_SUPPLIED RECORDS_
----
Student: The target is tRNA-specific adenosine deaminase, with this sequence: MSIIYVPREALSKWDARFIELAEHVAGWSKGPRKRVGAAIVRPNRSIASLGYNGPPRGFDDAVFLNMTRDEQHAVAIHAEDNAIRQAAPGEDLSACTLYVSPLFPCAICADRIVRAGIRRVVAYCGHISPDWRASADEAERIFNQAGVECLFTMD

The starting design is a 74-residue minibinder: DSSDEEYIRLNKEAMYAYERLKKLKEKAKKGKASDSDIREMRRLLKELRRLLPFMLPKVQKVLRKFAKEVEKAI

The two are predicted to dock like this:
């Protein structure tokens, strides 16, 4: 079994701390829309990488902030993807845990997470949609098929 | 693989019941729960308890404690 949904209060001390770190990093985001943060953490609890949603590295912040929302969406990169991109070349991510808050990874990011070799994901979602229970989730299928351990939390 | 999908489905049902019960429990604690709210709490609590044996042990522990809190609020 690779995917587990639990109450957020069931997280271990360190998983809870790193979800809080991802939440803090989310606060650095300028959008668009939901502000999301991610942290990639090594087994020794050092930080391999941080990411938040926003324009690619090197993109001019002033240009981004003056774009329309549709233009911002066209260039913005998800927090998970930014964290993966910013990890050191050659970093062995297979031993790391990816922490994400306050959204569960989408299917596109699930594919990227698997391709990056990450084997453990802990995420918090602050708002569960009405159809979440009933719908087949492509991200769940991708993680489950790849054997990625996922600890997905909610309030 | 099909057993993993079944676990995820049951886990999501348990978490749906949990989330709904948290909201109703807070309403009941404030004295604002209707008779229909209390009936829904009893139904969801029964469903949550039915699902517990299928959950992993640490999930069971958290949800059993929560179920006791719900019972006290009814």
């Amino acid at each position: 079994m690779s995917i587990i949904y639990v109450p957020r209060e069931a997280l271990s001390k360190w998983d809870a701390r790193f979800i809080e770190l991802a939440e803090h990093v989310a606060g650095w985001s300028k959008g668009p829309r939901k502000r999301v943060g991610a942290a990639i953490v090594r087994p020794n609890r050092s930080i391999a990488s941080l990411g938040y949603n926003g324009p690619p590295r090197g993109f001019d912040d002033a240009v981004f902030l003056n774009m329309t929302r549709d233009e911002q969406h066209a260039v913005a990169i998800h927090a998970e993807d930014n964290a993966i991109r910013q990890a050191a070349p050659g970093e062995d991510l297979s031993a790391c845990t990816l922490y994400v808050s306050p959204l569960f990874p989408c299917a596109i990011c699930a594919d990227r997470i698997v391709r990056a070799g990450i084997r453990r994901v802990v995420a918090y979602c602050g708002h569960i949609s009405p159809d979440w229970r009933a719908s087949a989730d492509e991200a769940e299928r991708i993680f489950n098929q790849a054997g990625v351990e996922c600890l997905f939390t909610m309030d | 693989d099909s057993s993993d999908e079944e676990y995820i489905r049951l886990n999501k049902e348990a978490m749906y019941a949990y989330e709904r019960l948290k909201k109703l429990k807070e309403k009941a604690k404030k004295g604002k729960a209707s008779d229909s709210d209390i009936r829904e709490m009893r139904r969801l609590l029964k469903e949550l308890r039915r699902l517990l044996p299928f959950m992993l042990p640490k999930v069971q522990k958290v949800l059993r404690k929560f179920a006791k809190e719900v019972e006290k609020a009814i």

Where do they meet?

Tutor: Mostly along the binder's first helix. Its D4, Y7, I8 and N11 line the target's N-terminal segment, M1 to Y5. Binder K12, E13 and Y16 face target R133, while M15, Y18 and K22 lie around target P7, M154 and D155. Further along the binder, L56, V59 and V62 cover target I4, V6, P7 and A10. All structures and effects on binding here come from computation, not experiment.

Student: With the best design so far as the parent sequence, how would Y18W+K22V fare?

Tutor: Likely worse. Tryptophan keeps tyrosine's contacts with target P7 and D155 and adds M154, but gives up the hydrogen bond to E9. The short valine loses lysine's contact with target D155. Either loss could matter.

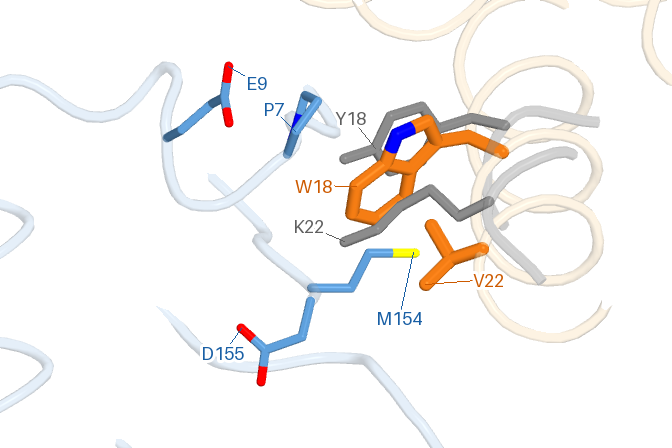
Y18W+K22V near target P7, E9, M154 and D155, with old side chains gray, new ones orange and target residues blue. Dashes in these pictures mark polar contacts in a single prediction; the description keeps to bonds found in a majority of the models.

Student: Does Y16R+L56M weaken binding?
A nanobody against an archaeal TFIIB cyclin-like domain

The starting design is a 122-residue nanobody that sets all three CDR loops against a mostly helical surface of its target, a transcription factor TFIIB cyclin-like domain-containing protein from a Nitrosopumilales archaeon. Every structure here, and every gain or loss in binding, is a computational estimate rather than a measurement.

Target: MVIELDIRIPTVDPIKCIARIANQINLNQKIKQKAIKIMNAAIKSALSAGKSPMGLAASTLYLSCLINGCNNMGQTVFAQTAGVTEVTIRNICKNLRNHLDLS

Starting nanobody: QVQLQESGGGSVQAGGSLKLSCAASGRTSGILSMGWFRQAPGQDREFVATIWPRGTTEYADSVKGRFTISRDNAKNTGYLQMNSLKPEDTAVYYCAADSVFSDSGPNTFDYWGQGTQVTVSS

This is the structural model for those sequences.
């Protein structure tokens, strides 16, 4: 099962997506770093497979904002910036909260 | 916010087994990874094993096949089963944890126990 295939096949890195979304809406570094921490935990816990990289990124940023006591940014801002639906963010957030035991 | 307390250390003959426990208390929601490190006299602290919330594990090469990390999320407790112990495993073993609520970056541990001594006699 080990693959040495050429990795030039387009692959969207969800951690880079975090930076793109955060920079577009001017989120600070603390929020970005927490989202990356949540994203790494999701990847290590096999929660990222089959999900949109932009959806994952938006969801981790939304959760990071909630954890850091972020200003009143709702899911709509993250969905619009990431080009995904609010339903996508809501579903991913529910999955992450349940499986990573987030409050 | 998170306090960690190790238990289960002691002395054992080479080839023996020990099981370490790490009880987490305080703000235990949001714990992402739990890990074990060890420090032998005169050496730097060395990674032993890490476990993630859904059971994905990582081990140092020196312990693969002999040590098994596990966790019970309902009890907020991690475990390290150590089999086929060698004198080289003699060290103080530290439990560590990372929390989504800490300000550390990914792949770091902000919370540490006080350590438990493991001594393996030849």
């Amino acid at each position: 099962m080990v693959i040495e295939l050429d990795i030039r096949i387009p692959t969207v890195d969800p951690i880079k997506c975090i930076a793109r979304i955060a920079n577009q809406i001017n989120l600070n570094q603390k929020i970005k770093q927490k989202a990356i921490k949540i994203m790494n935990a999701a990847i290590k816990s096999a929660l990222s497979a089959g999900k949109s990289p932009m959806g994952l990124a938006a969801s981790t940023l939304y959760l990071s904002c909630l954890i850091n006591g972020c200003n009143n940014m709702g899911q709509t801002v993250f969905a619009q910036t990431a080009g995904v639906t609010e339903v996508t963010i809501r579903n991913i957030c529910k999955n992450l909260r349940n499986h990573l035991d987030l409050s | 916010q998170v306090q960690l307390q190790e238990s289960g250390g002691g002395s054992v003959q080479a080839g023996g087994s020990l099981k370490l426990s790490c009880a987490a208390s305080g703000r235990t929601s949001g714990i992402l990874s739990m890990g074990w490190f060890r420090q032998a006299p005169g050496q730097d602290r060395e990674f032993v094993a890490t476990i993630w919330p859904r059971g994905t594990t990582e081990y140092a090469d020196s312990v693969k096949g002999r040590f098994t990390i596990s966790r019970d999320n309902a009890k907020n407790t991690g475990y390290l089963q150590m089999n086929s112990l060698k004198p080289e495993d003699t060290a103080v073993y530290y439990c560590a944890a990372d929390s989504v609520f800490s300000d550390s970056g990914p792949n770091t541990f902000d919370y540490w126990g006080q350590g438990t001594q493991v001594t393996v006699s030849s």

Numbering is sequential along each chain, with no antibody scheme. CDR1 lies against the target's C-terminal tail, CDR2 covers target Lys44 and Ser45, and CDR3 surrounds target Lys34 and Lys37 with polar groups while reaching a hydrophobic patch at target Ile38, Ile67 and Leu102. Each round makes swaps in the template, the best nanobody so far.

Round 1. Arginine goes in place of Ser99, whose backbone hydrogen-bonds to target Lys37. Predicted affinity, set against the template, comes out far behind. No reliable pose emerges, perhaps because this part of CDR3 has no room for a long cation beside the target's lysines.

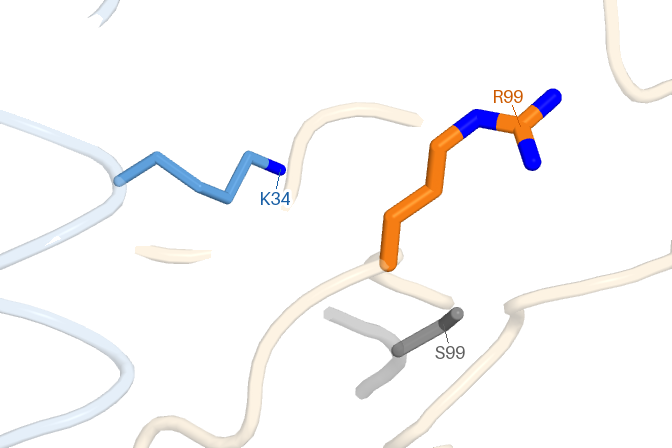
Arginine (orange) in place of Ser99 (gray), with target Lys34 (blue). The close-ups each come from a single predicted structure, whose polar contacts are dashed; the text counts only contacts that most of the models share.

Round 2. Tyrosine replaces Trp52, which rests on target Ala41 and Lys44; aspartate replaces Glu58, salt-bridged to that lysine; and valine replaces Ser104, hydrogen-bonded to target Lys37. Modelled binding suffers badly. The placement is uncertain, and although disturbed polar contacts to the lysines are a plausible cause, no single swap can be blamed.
----
Every line of the listing that holds "Student" is to be counted; give only the resulting number.

3